Thermal stability studies of sputter-deposited multilayer selective absorber coatings

Abstract

Multilayer sputtered coatings of the Al 2O 3/M/Al 2O 3/R type, where M is a semitransparent absorbing layer and R is a low emittance reflecting layer, show promise as selective absorber coatings. In this paper we describe an investigation of the thermal stability of Al 2O 3/M/Al 2O 3/R-type coatings with M layers of chromium, nickel, molybdenum, tantalum and a PtAl 2O 3 cermet, and with Al 2O 3 layers deposited by both direct r.f. sputtering of alumina and reactive sputtering of aluminum. In order to simplify the thermal stability studies, the substrates were glass plates and the R layers were made of the same metal as the M layers, except in the PtAl 2O 3 case where the R layers were chromium or platinum. In all cases, proper selection of the coating thicknesses yielded solar absorptances equal to or greater than 0.90 and room temperature emittances of about 0.12 or less. Coatings of the basic M layer, the M layer coated with an Al 2O 3 layer, and the complete multilayer stack were subjectedj to various thermal tests in air and vacuum over the temperature range from 300 to 700°C with test periods of from 8 to about 1000 h.
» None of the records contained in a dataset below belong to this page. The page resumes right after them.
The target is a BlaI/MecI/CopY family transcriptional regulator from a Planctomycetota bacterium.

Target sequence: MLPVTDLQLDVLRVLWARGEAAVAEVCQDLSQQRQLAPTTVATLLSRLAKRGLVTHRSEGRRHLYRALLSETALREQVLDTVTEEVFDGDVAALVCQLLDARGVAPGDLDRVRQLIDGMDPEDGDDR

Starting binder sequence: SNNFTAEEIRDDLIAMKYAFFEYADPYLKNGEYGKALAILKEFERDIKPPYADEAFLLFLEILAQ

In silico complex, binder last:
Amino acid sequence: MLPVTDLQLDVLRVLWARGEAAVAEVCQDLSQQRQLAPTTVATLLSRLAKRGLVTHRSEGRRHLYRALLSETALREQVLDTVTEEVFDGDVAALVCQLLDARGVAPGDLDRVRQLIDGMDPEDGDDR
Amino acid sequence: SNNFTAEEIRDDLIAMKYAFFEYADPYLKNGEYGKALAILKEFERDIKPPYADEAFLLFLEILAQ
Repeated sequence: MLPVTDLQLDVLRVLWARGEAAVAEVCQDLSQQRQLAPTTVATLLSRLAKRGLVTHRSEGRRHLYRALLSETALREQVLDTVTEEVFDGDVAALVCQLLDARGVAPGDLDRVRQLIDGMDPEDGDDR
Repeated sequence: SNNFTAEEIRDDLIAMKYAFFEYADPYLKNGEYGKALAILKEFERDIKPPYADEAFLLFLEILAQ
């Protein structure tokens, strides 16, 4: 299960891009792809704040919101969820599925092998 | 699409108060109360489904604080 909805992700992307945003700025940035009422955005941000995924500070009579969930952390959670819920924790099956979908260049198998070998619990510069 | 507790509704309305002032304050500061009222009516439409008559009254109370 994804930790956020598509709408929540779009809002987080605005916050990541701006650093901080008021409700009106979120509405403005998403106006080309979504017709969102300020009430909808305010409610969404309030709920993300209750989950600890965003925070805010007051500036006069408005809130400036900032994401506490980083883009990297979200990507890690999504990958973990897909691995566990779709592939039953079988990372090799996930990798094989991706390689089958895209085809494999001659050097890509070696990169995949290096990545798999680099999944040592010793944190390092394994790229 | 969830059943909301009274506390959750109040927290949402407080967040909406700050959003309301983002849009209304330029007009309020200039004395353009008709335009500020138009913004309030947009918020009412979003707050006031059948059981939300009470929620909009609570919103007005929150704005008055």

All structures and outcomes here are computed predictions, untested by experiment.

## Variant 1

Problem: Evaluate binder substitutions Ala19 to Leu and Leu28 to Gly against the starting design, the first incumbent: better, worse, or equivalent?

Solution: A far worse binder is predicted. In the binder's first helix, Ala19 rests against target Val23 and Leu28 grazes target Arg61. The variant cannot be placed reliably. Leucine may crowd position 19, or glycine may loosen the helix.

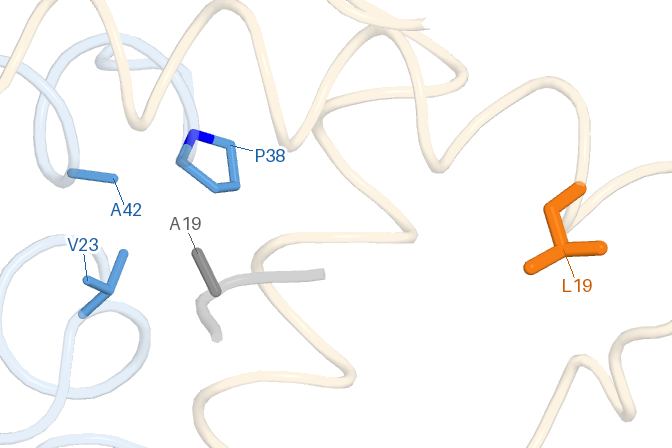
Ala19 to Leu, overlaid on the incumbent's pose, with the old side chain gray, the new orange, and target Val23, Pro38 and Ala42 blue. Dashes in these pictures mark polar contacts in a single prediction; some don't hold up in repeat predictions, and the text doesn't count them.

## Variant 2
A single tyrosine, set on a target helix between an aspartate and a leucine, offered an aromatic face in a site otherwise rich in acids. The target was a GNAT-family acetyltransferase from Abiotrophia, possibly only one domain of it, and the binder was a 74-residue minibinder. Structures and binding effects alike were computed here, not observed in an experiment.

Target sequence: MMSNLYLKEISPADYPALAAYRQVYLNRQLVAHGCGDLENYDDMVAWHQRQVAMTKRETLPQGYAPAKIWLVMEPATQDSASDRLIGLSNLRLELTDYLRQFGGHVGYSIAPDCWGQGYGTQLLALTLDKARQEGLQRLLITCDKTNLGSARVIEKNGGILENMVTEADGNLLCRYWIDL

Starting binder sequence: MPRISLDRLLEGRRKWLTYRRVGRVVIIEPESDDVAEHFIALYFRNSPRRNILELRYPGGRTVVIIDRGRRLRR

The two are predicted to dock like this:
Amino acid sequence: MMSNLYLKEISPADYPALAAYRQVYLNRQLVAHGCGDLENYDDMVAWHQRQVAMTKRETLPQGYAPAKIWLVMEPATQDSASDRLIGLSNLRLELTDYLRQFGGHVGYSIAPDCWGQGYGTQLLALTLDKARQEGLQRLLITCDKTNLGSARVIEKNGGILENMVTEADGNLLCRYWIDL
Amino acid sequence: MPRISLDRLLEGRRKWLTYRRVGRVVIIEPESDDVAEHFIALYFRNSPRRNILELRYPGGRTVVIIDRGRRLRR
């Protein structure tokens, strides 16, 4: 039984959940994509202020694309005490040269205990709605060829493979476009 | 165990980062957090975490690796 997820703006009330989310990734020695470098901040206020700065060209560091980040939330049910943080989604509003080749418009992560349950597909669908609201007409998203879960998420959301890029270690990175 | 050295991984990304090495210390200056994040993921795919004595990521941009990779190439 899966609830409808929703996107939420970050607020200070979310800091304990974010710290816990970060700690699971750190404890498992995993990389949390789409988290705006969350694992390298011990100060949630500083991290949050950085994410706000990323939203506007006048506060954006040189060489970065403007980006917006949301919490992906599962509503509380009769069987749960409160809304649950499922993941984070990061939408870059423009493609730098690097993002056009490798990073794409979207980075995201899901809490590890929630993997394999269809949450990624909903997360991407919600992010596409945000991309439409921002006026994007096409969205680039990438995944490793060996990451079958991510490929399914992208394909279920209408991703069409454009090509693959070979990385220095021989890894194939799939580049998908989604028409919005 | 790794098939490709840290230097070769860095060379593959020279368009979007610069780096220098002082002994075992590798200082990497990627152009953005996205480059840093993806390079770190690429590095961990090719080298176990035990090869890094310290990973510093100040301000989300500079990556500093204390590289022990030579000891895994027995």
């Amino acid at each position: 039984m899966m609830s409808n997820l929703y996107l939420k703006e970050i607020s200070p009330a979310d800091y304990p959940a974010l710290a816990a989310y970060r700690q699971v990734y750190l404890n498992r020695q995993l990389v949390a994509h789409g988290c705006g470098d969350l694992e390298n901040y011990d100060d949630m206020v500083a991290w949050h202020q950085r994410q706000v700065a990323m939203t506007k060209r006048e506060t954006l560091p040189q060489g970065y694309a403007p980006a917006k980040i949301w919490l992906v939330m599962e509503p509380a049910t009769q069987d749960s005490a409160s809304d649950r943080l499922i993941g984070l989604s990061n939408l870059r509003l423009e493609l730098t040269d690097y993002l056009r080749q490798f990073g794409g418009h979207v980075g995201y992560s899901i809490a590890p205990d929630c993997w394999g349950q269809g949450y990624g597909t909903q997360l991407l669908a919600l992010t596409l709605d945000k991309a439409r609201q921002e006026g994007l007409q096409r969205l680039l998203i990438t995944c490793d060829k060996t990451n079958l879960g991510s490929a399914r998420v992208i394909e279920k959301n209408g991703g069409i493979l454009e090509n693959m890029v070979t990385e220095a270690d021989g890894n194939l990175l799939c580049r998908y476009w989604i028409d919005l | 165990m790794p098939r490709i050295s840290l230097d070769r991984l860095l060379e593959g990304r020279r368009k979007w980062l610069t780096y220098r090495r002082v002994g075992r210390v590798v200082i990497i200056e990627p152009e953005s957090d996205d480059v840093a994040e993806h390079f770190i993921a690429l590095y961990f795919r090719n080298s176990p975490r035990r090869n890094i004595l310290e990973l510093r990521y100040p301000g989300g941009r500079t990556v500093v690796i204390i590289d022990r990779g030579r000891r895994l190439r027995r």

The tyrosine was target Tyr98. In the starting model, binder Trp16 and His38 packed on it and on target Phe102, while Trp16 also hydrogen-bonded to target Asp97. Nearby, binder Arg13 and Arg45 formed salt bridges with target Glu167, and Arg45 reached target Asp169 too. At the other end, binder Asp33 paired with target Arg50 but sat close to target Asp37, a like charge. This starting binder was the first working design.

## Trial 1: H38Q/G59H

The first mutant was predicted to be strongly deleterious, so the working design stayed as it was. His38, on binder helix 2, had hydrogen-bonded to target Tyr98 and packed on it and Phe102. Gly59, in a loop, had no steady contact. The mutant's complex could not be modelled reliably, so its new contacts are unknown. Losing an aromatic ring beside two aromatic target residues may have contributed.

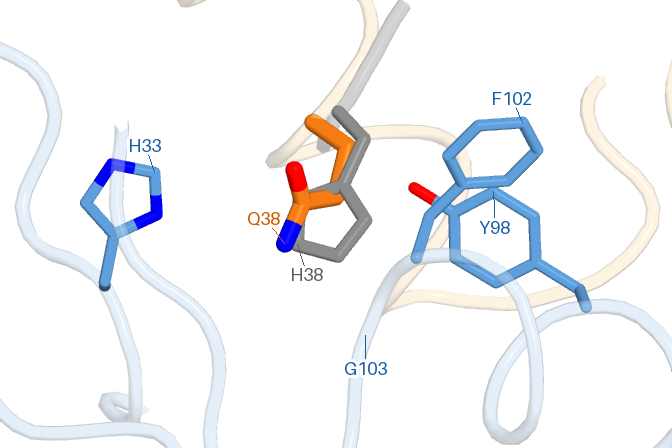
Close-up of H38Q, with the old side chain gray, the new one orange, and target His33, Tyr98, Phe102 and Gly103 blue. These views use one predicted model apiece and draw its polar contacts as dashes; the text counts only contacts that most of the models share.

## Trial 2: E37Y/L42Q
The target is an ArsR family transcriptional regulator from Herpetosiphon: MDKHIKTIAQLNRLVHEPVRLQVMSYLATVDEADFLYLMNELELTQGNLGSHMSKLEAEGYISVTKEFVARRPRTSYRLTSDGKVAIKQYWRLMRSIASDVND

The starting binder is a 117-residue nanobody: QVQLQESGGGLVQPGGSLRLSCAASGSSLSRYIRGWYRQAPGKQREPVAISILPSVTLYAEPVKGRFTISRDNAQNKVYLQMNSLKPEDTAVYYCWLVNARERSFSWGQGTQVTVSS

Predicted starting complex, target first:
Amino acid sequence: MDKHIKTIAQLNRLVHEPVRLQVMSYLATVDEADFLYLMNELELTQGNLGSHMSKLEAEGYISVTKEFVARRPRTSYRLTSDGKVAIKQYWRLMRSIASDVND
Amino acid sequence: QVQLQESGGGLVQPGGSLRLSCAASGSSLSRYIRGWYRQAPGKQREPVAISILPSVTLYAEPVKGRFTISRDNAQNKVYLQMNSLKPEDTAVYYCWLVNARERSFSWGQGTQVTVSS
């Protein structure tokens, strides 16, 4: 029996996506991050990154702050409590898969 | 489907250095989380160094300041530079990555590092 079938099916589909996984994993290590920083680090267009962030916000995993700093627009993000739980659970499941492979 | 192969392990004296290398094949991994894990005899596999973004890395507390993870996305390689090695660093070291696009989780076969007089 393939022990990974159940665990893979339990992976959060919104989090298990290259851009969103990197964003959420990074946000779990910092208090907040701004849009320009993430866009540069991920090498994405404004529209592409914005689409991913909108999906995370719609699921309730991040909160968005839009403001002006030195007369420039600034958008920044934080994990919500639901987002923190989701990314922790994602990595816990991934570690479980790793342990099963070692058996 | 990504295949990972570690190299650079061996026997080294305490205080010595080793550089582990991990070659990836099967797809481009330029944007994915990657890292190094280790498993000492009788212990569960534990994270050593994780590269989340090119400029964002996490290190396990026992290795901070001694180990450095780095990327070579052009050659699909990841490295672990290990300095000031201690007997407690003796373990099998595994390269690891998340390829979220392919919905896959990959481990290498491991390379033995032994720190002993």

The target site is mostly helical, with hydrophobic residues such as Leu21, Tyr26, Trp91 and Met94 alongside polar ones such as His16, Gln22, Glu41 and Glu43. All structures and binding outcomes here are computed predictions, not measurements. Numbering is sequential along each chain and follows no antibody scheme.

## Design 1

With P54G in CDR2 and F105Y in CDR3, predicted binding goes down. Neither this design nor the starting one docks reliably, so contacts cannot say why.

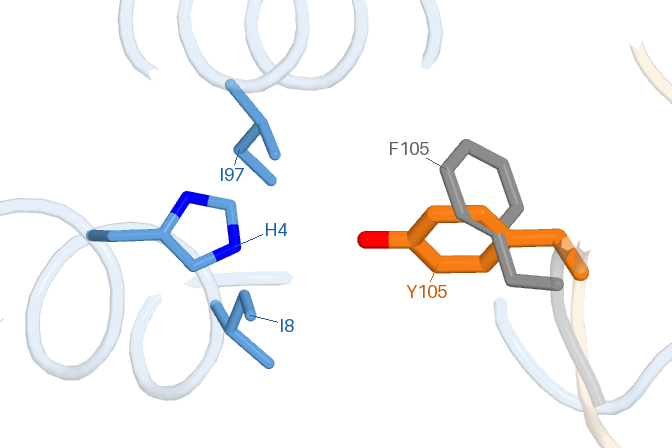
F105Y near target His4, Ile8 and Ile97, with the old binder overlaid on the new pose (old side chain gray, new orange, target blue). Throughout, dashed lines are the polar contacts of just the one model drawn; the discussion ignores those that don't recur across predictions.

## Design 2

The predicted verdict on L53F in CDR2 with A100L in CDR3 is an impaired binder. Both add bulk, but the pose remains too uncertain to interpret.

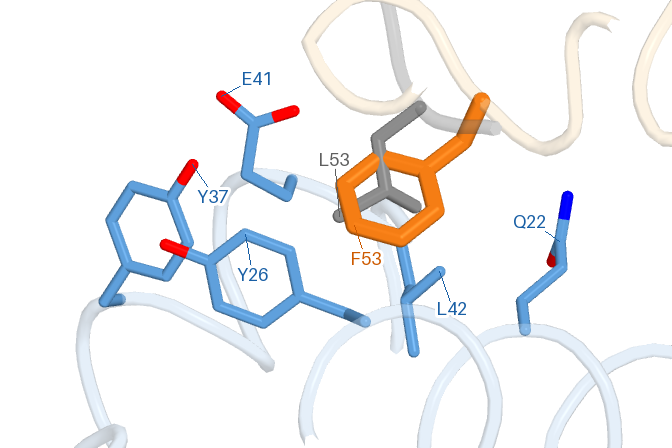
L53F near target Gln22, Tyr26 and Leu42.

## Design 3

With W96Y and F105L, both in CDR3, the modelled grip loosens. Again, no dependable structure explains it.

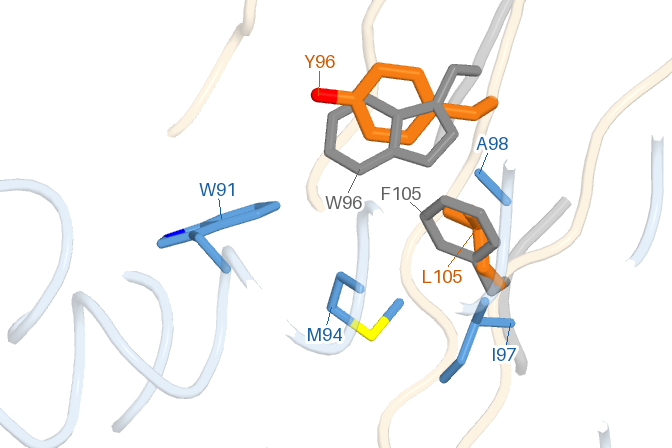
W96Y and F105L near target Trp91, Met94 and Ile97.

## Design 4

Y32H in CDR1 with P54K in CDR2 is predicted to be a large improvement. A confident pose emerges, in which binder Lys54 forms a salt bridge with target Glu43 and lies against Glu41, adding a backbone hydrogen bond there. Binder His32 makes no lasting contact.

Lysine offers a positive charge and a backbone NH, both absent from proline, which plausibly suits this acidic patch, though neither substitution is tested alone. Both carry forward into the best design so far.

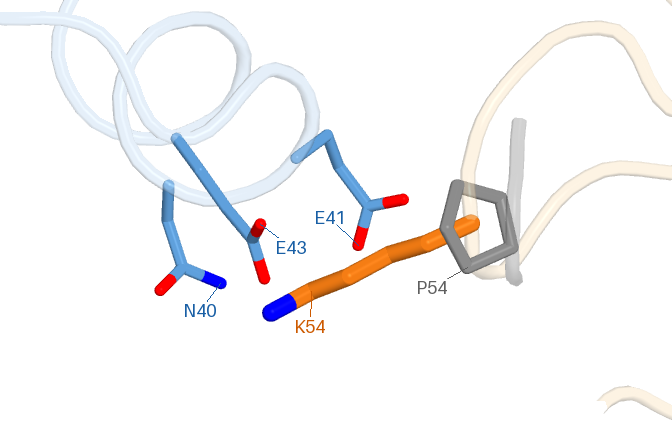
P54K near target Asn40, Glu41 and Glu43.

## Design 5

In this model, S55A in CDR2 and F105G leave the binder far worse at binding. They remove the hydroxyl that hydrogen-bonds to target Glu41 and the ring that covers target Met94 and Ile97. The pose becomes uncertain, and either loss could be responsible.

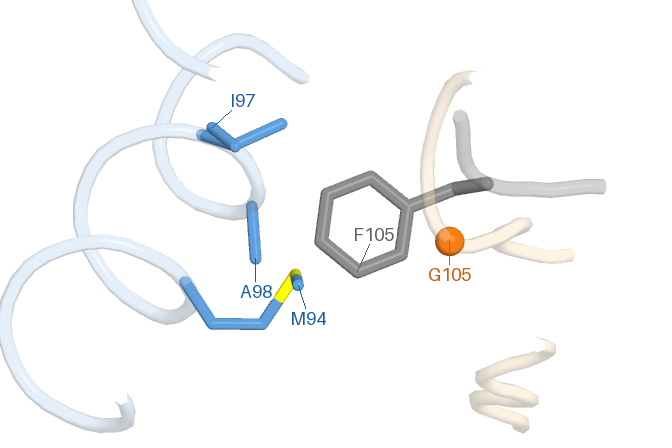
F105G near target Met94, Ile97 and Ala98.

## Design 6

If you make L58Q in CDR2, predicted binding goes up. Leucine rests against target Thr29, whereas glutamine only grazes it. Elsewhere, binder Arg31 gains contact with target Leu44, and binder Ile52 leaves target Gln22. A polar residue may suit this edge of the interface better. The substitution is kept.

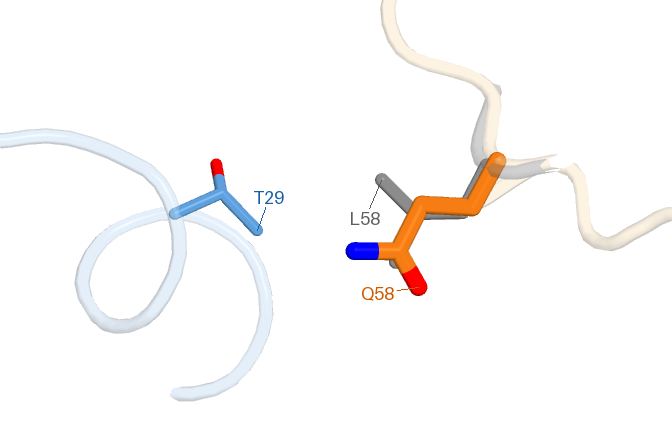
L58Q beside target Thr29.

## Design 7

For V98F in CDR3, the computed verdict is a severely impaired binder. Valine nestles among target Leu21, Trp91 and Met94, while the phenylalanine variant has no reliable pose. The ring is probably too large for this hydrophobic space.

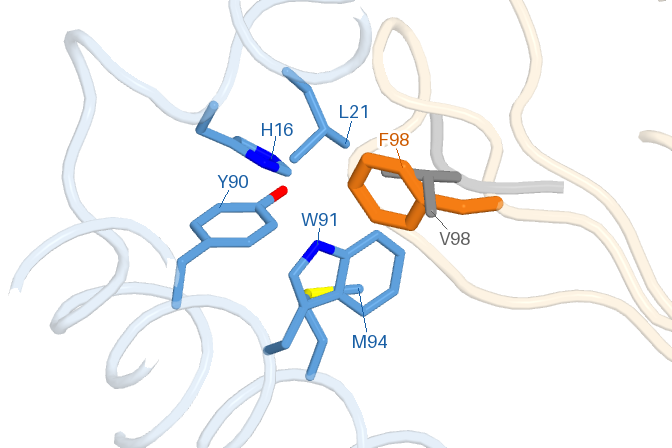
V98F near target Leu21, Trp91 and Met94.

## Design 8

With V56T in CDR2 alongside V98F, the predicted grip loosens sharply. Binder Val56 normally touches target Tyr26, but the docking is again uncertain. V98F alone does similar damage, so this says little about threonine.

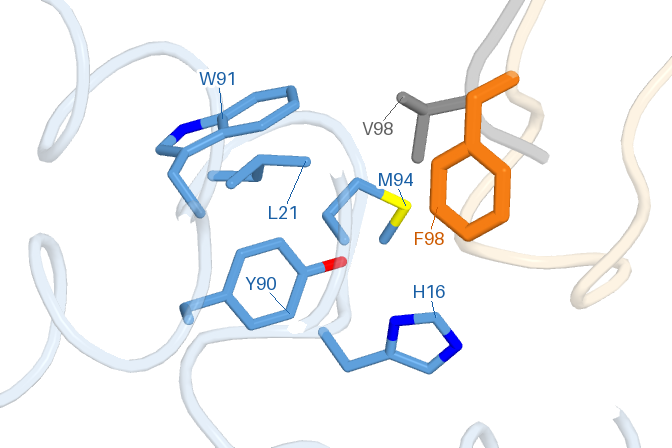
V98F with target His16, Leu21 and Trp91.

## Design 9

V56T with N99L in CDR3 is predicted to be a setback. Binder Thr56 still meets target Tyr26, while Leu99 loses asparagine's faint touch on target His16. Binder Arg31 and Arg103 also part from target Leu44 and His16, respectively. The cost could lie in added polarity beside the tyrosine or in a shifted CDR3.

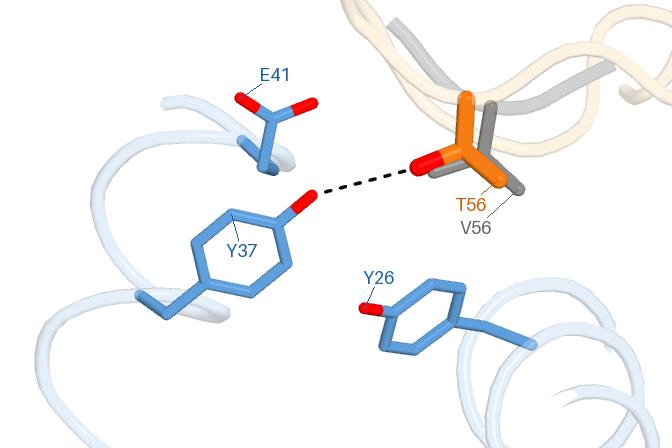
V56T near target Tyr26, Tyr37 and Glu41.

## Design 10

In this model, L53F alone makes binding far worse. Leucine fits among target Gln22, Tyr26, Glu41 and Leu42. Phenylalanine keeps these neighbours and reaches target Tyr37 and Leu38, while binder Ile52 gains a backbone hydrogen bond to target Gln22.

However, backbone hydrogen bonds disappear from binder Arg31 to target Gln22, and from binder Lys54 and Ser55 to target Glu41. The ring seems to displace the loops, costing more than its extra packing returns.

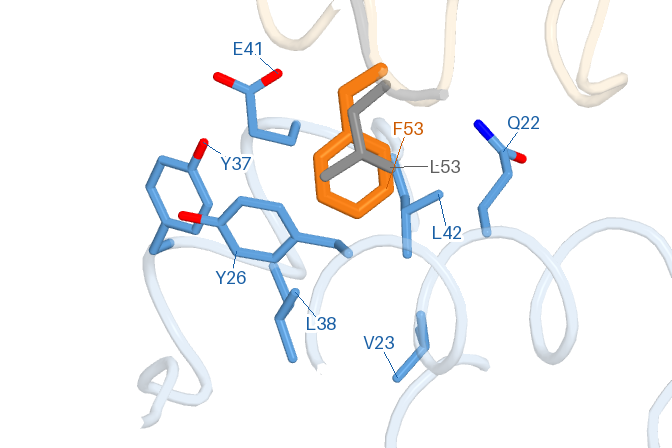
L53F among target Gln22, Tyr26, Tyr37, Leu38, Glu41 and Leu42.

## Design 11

The diffusion barrier properties of the Al 2O 3 layers, and therefore the thermal stability of the coatings, depended primarily on the method of deposition of the Al 2O 3 layers. Thus coatings with reactively sputtered Al 2O 3 layers underwent absorptance changes in the 300–450°C range in air or vacuum. Coatings with directly r.f.-sputtered Al 2O 3 layers were stable in air to 500–600°C and in vacuum to at least 650–700°C.